Problem requirements: Below this line are records; write out exactly the lines from the one containing "L32I with target A66." through the one containing "## 14. R59H", with the pictures left out.

Material for this exercise:
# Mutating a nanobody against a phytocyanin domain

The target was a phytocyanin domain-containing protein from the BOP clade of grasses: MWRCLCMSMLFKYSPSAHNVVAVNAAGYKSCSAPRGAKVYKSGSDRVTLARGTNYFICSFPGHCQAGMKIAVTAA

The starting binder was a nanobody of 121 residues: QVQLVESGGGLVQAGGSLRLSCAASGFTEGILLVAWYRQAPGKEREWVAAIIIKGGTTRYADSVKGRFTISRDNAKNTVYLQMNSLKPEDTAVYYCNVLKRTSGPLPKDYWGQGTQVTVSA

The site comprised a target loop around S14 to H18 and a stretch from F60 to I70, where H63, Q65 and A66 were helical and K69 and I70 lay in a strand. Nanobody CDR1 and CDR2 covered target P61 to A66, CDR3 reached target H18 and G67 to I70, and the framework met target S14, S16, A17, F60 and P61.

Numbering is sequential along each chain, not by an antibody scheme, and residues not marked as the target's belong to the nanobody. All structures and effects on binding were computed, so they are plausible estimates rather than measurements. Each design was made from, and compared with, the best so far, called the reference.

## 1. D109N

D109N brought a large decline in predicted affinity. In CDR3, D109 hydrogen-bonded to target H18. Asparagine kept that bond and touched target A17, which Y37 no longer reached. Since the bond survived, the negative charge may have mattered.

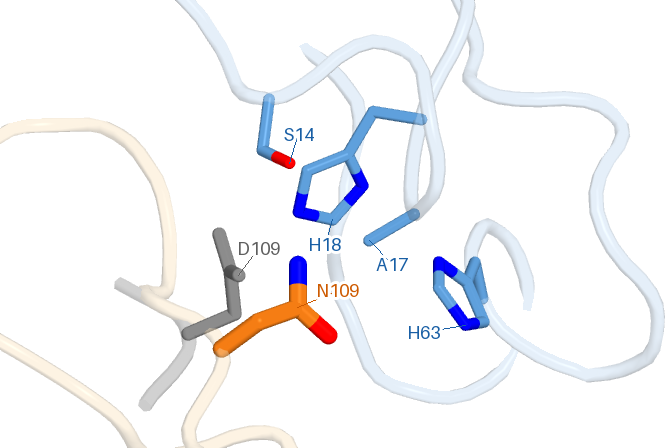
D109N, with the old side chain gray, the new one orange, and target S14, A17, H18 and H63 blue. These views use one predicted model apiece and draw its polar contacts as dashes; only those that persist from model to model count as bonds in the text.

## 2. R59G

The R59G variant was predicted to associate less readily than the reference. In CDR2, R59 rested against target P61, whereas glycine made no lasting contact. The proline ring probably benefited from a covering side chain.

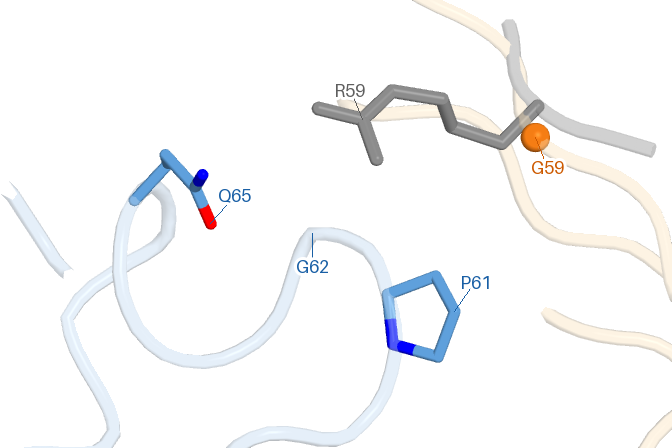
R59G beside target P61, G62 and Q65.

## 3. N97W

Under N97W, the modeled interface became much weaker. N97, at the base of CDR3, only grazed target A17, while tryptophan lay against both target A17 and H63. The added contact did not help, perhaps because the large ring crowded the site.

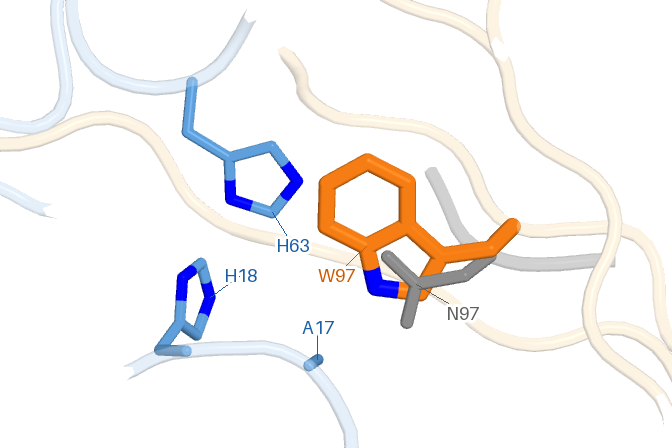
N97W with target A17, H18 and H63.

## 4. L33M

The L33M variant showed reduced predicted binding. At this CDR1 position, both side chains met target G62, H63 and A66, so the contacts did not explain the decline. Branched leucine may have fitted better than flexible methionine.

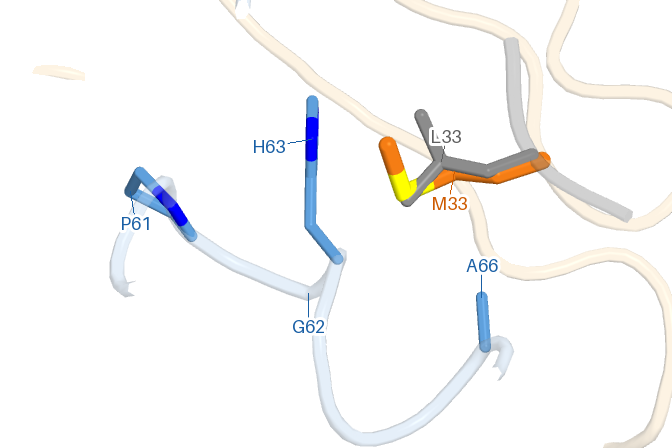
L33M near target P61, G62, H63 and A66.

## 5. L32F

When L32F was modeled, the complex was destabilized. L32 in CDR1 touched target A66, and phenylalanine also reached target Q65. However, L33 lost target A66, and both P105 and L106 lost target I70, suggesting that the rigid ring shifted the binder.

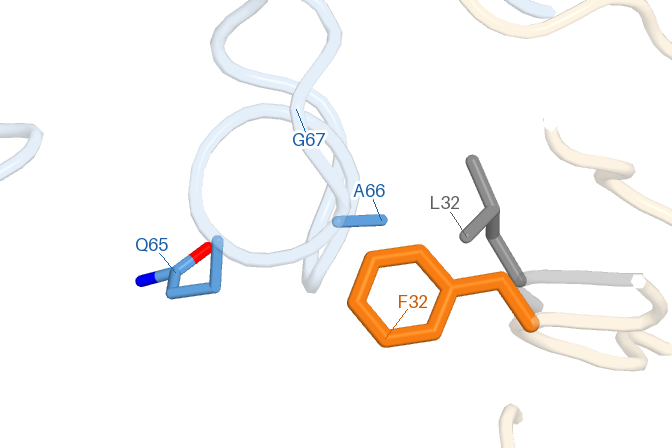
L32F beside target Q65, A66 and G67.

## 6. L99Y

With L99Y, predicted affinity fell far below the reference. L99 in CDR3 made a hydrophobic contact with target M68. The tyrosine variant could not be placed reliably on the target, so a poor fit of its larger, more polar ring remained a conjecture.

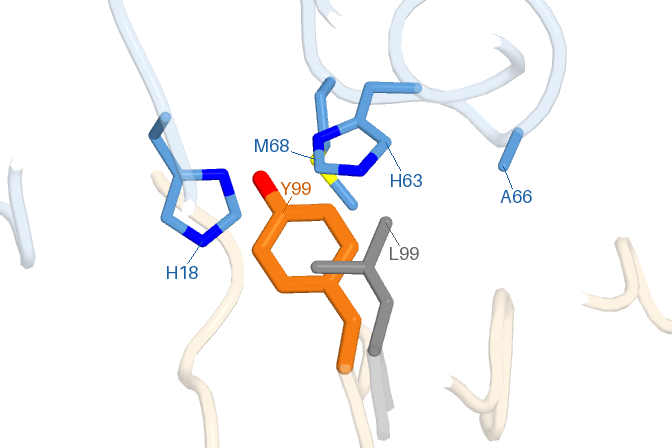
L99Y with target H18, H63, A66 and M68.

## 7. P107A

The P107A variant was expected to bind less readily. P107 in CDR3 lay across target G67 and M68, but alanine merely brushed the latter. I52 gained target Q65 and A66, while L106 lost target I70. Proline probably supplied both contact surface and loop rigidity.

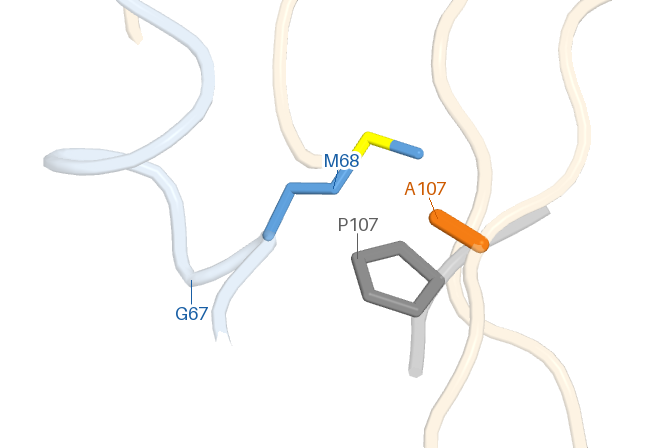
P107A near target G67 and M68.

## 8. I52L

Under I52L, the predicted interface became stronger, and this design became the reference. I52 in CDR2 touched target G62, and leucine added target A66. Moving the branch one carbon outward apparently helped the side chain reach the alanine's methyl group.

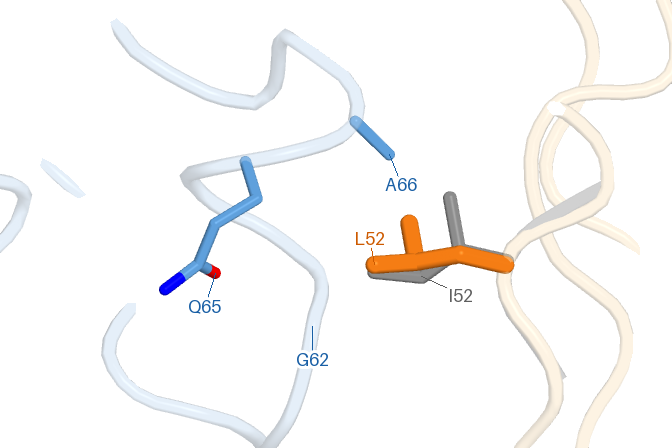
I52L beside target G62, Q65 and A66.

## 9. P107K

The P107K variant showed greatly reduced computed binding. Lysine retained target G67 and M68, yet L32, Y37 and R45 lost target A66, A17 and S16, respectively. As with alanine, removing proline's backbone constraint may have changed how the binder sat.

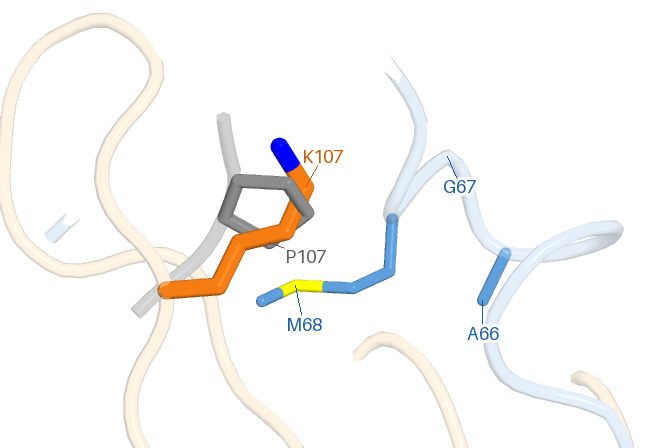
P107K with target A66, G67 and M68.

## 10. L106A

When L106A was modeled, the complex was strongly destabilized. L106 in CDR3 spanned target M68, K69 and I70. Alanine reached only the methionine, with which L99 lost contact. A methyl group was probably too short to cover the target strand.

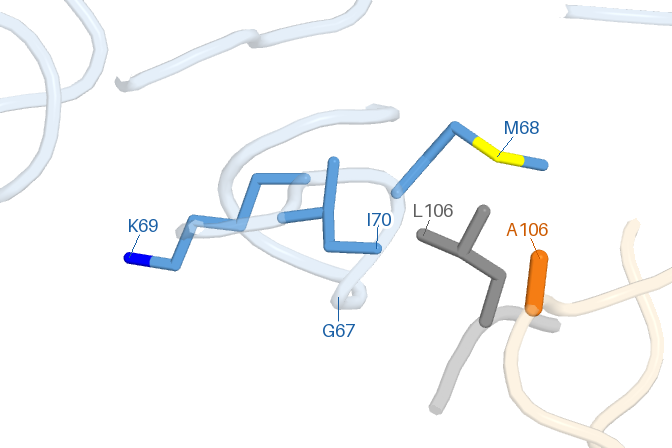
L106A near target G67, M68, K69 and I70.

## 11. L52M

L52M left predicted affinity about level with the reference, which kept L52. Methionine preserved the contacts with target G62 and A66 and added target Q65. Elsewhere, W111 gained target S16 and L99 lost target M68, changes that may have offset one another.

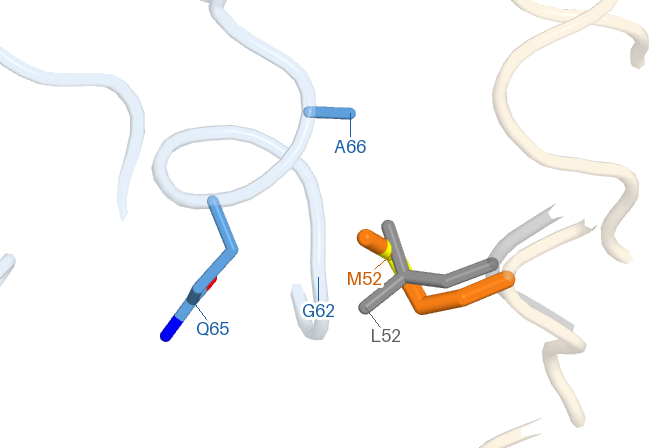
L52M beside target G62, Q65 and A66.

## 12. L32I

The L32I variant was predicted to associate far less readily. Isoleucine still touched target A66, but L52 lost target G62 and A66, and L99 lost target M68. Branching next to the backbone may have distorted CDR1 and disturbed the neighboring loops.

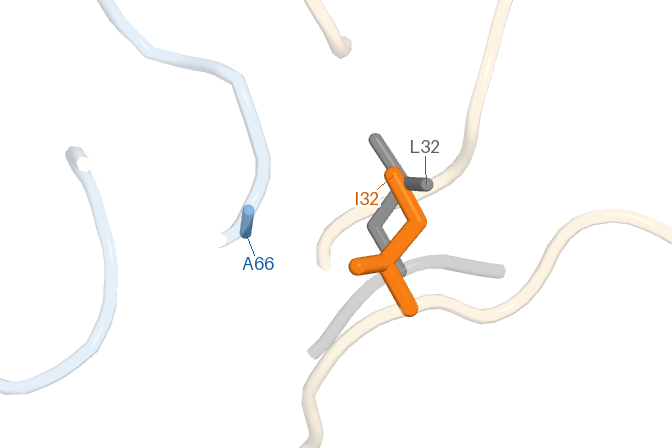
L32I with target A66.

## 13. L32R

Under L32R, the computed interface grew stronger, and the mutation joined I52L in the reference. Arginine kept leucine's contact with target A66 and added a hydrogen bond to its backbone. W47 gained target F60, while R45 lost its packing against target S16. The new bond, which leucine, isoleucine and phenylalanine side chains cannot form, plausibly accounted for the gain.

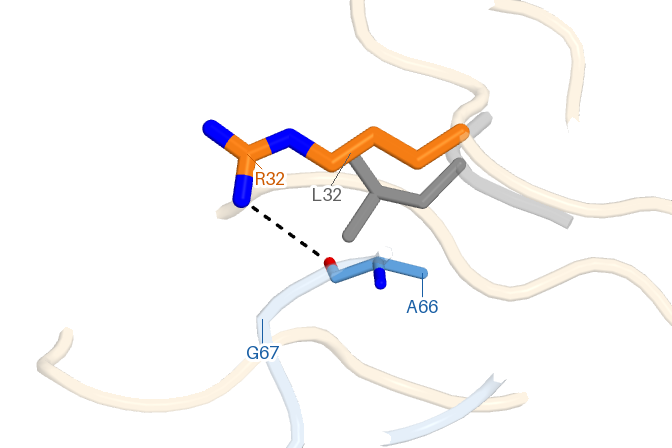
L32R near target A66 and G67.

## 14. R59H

...

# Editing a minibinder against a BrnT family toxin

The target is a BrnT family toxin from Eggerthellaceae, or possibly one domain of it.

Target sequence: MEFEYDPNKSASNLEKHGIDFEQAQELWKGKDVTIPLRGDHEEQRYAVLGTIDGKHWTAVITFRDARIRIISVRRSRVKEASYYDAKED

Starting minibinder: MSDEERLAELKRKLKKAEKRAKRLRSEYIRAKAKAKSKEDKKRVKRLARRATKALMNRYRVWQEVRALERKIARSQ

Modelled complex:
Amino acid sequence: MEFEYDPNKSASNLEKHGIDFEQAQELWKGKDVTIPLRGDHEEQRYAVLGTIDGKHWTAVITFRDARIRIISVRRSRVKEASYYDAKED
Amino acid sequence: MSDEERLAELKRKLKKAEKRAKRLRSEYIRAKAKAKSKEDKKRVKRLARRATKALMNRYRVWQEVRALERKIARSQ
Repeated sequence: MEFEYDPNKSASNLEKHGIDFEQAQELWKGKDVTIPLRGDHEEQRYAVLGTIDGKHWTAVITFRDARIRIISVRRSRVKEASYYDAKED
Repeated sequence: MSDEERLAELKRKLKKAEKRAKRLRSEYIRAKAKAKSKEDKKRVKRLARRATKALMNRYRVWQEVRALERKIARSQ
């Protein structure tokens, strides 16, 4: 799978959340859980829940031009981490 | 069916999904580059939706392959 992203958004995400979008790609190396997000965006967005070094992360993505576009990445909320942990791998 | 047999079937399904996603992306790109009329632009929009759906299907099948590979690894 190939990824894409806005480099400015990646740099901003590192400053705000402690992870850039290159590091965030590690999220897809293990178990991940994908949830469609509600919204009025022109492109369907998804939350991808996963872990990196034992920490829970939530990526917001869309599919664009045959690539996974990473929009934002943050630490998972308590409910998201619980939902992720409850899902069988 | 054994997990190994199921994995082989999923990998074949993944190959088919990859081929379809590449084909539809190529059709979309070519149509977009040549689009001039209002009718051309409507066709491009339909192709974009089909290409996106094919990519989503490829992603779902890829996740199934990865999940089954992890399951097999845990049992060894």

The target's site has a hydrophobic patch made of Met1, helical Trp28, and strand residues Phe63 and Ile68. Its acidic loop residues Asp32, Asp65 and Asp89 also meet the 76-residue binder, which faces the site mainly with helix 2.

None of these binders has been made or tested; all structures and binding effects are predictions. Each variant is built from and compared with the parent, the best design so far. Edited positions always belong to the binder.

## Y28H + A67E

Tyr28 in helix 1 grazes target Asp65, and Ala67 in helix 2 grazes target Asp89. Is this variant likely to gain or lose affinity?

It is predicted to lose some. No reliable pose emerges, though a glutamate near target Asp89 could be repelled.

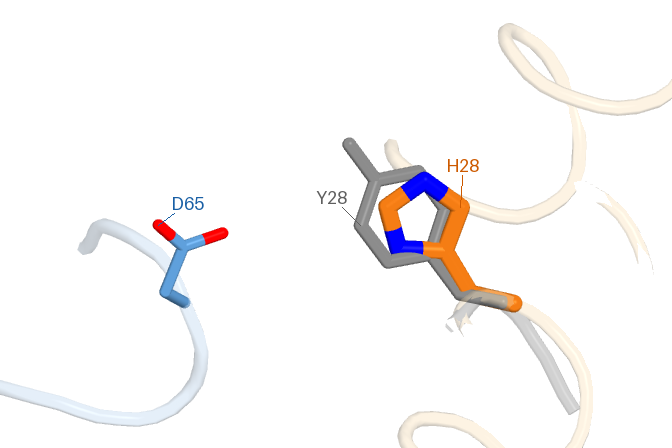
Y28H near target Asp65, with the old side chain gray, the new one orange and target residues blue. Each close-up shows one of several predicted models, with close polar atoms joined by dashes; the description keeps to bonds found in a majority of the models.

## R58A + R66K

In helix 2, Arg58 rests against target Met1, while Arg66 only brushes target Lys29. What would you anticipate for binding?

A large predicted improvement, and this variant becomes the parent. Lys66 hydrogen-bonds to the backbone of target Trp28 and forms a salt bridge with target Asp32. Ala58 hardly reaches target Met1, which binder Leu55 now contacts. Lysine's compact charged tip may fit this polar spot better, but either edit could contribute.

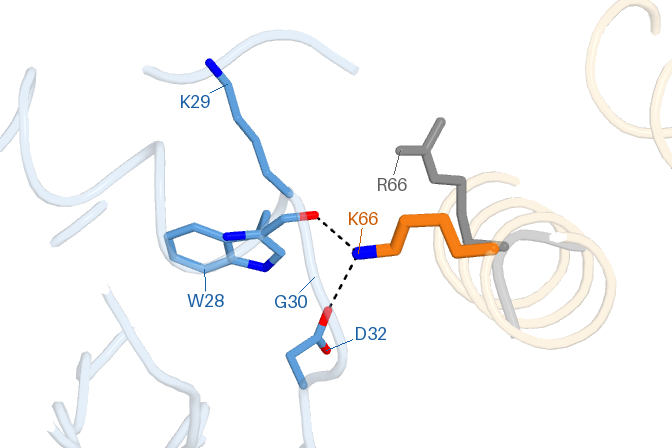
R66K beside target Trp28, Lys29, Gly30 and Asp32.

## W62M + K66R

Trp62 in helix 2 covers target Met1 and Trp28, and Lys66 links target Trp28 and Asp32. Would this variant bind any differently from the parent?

* * *

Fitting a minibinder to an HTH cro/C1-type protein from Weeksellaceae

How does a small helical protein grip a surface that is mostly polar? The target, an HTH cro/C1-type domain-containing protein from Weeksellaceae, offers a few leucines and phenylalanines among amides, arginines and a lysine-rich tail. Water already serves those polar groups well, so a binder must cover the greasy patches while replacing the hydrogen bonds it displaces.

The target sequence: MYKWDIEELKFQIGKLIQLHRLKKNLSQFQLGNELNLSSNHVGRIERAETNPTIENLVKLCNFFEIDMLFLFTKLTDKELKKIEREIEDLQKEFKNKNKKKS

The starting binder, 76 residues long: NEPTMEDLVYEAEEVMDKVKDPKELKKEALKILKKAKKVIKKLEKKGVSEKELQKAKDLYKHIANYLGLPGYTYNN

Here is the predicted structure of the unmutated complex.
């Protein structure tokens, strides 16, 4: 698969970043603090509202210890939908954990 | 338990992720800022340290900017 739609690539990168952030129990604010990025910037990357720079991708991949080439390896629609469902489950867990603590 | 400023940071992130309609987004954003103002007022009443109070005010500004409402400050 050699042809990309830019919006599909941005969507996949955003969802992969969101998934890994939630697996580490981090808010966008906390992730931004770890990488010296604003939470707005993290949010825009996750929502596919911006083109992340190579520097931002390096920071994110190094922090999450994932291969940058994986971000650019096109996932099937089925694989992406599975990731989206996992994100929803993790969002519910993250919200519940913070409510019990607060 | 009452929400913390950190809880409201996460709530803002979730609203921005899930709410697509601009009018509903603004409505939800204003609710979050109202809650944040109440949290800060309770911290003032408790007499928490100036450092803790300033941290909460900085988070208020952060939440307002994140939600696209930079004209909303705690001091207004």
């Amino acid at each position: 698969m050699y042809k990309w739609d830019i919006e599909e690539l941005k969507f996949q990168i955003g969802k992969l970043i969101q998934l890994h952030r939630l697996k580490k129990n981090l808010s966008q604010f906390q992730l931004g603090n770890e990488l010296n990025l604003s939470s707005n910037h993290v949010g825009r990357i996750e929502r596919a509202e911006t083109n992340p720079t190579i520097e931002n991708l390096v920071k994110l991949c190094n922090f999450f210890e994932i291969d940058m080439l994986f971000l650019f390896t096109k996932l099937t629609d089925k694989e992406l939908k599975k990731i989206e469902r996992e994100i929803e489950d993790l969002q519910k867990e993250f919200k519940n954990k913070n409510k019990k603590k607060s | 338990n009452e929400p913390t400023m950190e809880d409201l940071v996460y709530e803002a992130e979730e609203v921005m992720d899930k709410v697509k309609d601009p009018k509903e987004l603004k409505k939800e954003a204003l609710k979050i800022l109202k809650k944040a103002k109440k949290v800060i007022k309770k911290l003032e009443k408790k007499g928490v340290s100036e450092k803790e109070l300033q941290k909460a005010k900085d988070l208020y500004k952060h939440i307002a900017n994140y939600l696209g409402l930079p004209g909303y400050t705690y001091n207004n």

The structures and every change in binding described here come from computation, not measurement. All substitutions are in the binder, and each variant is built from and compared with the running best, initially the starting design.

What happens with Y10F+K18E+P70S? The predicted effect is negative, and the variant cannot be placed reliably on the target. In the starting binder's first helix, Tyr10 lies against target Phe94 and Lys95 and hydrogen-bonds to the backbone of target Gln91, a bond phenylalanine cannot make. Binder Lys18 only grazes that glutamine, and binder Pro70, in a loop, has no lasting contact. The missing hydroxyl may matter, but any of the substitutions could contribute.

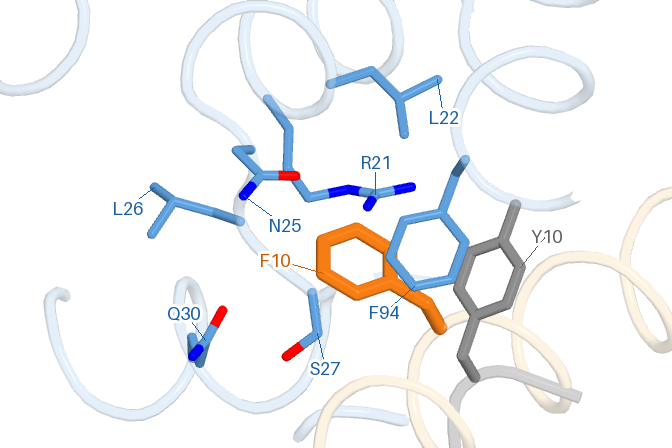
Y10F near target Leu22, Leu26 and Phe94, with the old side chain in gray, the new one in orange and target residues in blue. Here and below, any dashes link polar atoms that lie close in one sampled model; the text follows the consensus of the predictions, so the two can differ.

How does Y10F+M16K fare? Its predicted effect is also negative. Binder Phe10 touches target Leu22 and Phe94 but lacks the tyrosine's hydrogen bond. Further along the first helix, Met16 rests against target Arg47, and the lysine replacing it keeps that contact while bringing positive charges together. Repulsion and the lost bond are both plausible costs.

Completed exercise:
L32I with target A66.

## 13. L32R

Under L32R, the computed interface grew stronger, and the mutation joined I52L in the reference. Arginine kept leucine's contact with target A66 and added a hydrogen bond to its backbone. W47 gained target F60, while R45 lost its packing against target S16. The new bond, which leucine, isoleucine and phenylalanine side chains cannot form, plausibly accounted for the gain.

L32R near target A66 and G67.

## 14. R59H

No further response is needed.